* [WORK TASK]: In the records that follow, find each line with the word "onto" and copy it.

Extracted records

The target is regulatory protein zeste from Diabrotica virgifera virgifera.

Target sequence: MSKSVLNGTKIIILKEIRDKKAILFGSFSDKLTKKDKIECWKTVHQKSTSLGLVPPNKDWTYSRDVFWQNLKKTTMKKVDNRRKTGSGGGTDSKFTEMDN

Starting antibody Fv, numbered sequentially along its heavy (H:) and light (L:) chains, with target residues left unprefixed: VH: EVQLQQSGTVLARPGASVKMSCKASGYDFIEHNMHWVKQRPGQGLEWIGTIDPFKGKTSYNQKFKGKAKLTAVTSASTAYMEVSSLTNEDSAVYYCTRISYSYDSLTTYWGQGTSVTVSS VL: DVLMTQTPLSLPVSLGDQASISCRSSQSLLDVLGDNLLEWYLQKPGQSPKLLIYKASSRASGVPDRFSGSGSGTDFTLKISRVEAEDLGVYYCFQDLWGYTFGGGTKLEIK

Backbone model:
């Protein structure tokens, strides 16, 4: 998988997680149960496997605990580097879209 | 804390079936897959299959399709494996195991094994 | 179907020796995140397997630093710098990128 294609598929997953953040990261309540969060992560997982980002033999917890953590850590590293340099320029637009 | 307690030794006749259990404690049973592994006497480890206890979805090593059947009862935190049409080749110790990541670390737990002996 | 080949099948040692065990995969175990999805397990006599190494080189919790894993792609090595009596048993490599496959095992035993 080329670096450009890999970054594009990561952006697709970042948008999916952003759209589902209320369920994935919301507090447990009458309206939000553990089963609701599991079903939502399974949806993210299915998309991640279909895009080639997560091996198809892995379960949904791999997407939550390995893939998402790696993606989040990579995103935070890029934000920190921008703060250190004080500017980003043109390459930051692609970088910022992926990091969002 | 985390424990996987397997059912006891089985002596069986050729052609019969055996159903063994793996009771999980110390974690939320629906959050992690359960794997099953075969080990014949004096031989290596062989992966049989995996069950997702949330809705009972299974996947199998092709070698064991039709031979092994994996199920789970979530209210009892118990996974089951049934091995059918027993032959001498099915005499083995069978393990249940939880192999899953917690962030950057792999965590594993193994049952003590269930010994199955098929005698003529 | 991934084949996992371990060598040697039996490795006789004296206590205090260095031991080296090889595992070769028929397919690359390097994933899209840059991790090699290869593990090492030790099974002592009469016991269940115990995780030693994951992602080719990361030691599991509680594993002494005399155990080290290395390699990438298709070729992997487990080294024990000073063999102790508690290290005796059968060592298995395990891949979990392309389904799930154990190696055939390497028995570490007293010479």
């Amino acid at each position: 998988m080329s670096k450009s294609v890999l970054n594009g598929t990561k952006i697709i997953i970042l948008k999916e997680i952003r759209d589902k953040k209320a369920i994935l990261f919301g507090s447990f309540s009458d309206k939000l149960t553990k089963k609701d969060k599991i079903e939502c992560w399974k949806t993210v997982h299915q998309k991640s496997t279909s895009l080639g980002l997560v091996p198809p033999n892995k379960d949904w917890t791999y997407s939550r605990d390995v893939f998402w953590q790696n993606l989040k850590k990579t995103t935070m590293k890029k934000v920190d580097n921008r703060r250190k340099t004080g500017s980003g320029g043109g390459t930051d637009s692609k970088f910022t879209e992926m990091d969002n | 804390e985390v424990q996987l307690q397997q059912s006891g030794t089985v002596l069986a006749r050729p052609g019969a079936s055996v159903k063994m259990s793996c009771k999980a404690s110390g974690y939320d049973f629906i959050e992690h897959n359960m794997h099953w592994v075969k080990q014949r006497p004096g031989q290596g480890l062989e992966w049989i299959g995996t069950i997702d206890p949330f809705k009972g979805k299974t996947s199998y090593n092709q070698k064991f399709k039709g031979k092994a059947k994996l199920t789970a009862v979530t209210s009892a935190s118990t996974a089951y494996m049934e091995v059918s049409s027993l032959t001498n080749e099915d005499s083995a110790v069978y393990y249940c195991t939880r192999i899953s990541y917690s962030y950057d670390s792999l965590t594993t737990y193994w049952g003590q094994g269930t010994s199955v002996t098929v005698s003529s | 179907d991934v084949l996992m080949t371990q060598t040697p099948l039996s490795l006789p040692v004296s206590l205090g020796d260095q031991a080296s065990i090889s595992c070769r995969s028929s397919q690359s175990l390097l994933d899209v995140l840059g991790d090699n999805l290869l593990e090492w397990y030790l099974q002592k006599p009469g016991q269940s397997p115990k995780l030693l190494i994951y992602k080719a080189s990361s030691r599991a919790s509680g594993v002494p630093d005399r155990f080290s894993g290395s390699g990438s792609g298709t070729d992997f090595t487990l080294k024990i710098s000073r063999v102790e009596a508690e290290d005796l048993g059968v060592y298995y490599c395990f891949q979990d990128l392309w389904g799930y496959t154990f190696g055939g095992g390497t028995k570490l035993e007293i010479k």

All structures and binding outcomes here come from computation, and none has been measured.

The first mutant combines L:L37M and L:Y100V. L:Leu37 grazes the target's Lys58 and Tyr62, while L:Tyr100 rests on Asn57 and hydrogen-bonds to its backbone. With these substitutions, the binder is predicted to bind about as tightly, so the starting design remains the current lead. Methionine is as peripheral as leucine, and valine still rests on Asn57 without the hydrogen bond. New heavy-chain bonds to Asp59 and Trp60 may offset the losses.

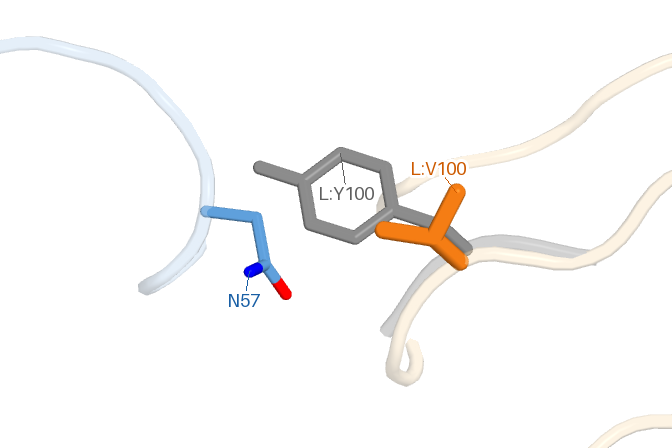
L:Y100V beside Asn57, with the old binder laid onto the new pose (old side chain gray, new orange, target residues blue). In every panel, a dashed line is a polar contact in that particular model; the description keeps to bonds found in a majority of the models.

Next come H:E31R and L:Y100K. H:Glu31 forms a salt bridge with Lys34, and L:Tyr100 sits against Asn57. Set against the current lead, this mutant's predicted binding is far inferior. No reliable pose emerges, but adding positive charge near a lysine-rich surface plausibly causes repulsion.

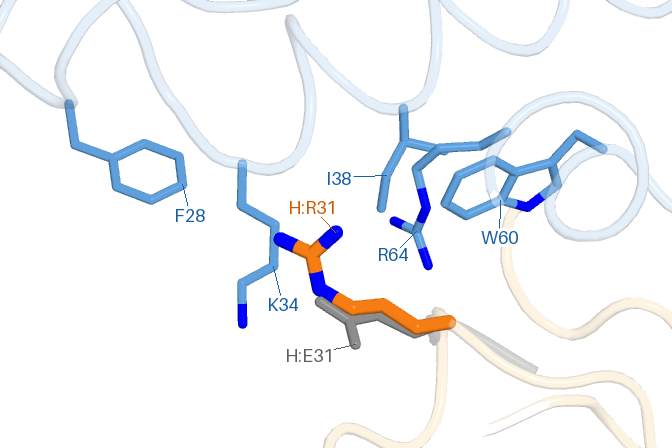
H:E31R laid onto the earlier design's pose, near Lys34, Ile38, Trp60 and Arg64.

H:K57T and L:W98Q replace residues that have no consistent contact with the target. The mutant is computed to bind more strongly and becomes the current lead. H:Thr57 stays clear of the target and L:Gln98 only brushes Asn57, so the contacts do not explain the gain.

* [TASK RESPONSE]:
L:Y100V beside Asn57, with the old binder laid onto the new pose (old side chain gray, new orange, target residues blue). In every panel, a dashed line is a polar contact in that particular model; the description keeps to bonds found in a majority of the models.
H:E31R laid onto the earlier design's pose, near Lys34, Ile38, Trp60 and Arg64.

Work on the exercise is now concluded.